- [About this exercise]
Your answer is every line of the material below in which the string "backbone" occurs.

====== Given records

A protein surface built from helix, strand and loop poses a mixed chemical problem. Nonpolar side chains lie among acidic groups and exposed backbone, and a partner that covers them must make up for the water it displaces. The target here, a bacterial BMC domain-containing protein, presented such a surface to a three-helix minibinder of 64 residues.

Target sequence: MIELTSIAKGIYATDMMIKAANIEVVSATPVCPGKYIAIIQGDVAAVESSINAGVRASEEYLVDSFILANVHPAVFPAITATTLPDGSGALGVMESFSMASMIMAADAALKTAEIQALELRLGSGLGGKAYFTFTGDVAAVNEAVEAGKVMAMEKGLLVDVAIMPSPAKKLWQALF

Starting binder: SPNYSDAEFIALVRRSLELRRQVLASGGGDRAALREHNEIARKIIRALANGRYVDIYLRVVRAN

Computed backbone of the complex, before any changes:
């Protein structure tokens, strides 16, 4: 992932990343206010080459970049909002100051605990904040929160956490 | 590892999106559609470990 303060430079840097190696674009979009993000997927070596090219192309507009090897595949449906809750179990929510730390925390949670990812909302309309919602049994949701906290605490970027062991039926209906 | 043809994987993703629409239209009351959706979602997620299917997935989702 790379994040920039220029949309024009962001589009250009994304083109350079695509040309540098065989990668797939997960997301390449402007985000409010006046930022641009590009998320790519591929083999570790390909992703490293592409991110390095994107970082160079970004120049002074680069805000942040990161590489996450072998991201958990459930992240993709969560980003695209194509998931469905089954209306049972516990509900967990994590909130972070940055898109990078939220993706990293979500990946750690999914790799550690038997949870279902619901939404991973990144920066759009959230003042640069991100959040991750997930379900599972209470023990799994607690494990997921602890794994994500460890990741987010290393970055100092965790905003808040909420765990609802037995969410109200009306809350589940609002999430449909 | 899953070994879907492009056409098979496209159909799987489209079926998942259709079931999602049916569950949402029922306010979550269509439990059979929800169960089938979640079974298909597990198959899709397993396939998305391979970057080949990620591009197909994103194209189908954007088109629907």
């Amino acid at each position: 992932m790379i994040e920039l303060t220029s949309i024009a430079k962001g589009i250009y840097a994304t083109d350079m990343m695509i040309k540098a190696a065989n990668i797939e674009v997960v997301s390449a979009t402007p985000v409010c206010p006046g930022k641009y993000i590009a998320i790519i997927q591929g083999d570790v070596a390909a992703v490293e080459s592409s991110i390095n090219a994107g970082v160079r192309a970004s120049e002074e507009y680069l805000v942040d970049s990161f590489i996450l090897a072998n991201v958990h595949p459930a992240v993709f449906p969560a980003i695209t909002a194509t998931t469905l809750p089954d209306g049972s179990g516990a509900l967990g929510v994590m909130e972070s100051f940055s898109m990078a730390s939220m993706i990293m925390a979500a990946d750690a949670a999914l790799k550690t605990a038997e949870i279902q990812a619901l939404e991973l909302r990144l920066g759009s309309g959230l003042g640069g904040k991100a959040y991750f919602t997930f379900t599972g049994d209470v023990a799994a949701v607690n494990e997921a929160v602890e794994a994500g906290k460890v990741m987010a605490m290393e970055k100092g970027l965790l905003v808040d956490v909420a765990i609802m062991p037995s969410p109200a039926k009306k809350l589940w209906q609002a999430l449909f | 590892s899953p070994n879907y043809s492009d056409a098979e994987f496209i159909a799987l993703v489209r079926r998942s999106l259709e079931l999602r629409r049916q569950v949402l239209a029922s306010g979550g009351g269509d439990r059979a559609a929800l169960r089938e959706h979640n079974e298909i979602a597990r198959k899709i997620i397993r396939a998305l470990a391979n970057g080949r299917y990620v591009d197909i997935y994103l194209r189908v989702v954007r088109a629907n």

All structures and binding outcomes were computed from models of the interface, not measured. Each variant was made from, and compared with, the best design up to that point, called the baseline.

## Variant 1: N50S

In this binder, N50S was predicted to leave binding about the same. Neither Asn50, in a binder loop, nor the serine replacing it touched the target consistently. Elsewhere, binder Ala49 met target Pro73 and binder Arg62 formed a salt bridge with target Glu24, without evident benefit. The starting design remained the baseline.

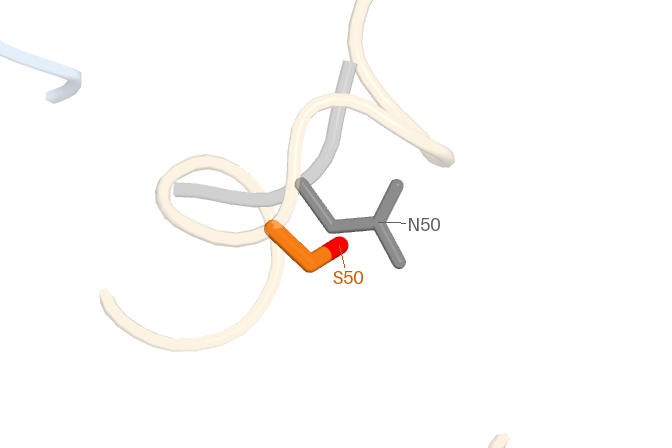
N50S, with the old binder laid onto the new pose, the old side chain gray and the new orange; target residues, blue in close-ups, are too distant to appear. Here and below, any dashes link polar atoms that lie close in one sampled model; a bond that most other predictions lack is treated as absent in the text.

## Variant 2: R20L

============

- [Solution]
A protein surface built from helix, strand and loop poses a mixed chemical problem. Nonpolar side chains lie among acidic groups and exposed backbone, and a partner that covers them must make up for the water it displaces. The target here, a bacterial BMC domain-containing protein, presented such a surface to a three-helix minibinder of 64 residues.
Computed backbone of the complex, before any changes:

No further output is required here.